Task to carry out: Look in the data below for the line that has "Reply: The modelled", then print exactly every line from there through the line that has "User: What about V15W with R69Y?", leaving pictures out.

(The data)

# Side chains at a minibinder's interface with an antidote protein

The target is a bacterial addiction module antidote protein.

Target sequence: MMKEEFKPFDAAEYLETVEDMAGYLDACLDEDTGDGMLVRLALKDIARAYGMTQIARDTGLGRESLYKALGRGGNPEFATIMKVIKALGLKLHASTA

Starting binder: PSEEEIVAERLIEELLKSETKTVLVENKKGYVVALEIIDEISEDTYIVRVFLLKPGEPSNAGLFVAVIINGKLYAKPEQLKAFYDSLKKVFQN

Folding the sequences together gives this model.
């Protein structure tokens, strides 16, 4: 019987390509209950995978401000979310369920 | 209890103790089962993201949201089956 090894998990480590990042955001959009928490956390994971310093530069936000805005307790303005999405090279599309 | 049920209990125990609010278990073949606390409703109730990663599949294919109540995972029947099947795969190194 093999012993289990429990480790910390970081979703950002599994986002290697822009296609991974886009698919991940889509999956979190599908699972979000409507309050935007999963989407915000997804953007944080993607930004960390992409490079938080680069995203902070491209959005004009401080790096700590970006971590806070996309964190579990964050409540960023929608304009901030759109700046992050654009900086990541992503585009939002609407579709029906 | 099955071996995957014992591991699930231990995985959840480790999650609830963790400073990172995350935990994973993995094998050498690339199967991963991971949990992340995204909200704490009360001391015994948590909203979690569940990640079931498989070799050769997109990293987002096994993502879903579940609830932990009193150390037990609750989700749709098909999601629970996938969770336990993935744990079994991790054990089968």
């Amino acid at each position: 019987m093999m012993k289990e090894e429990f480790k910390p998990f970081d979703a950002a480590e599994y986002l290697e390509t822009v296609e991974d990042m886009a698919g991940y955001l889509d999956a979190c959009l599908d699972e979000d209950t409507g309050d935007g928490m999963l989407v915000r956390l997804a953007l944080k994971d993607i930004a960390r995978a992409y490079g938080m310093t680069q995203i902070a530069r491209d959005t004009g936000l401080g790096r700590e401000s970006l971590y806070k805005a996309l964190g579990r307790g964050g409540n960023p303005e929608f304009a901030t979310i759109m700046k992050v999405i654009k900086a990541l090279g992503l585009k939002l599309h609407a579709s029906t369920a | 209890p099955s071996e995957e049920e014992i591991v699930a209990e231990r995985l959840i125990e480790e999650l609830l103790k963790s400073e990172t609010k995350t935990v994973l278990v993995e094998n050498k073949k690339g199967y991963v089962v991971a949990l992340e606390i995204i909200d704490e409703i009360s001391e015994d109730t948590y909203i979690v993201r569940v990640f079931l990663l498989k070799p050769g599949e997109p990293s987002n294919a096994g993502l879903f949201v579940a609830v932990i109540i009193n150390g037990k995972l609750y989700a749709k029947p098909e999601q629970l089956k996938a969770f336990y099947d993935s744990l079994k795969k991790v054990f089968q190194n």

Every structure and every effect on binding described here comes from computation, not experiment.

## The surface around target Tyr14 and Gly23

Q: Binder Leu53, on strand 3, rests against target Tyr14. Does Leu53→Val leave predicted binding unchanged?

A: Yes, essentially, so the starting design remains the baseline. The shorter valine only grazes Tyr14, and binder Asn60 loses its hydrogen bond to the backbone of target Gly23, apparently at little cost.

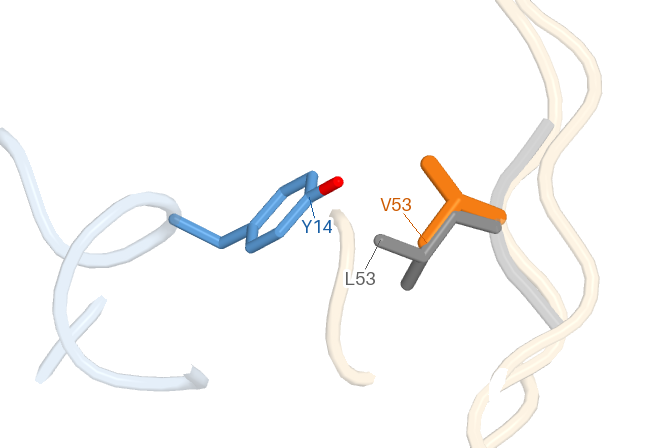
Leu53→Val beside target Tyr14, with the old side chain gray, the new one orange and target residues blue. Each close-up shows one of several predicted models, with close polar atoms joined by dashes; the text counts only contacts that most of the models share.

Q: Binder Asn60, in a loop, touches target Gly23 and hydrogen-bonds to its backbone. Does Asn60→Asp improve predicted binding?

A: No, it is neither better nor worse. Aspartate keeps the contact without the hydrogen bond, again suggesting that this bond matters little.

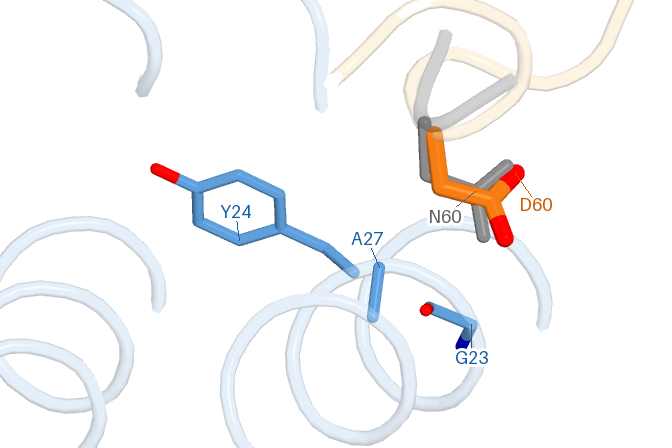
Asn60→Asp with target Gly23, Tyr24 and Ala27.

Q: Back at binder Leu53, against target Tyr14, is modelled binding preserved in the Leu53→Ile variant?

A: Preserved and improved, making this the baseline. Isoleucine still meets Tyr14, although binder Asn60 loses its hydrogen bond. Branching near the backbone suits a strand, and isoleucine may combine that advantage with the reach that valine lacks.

(End The data)
(The data)

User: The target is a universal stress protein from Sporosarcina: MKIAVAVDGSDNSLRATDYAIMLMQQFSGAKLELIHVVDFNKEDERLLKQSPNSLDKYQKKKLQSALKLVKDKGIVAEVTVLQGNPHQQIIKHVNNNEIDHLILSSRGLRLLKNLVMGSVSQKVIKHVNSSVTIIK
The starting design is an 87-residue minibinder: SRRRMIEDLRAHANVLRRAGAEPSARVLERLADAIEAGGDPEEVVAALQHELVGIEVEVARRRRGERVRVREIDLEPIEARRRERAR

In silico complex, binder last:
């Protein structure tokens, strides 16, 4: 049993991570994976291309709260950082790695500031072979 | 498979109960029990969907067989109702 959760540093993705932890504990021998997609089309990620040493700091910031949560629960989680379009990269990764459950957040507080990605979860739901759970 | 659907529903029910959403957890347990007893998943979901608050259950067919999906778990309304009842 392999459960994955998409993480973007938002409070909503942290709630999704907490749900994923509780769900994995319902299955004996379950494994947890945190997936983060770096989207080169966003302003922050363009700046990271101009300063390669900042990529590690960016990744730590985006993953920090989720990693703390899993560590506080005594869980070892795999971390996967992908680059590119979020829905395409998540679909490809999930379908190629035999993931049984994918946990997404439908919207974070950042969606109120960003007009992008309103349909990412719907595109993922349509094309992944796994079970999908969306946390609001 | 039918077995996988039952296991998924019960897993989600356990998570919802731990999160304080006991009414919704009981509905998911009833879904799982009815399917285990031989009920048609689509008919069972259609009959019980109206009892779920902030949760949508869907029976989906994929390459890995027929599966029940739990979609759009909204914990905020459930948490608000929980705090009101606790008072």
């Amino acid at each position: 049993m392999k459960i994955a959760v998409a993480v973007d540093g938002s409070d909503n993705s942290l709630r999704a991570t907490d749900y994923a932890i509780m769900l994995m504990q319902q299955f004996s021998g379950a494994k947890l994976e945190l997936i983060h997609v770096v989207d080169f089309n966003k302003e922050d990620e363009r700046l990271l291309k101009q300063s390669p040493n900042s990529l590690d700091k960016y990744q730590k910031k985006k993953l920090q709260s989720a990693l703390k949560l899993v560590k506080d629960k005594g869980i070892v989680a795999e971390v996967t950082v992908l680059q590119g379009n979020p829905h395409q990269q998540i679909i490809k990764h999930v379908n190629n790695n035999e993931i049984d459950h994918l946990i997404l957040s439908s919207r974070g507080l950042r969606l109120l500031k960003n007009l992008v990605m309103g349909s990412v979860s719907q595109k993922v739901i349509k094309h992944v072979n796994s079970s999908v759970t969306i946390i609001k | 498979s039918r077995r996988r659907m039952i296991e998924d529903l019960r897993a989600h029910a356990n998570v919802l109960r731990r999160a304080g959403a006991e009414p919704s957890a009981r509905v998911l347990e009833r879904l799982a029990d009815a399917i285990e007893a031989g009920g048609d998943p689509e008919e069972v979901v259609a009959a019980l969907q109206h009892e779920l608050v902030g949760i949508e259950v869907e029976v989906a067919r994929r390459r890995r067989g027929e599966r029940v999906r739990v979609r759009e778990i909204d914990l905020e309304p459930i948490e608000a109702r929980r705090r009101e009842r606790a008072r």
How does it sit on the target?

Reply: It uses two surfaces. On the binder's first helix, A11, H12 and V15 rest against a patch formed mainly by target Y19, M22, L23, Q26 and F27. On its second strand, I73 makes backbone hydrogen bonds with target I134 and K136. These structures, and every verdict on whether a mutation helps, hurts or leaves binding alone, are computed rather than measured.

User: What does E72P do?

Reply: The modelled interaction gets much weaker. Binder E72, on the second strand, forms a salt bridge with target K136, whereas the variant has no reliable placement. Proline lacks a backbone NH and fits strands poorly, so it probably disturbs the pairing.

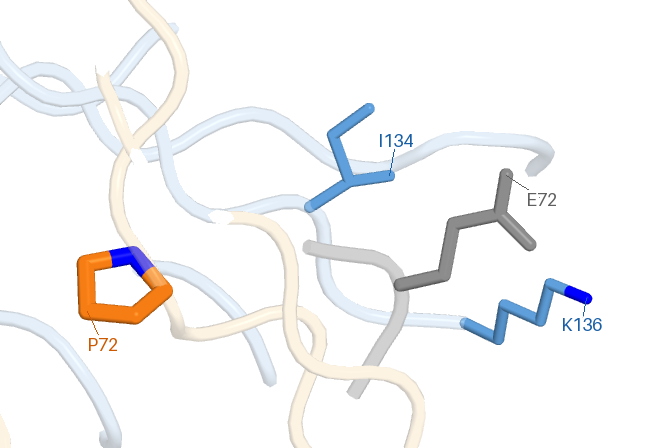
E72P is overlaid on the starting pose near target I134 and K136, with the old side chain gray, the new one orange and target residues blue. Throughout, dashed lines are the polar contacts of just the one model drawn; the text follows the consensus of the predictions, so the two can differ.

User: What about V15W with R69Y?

(End The data)

Answer to the exercise:
Reply: The modelled interaction gets much weaker. Binder E72, on the second strand, forms a salt bridge with target K136, whereas the variant has no reliable placement. Proline lacks a backbone NH and fits strands poorly, so it probably disturbs the pairing.

E72P is overlaid on the starting pose near target I134 and K136, with the old side chain gray, the new one orange and target residues blue. Throughout, dashed lines are the polar contacts of just the one model drawn; the text follows the consensus of the predictions, so the two can differ.

User: What about V15W with R69Y?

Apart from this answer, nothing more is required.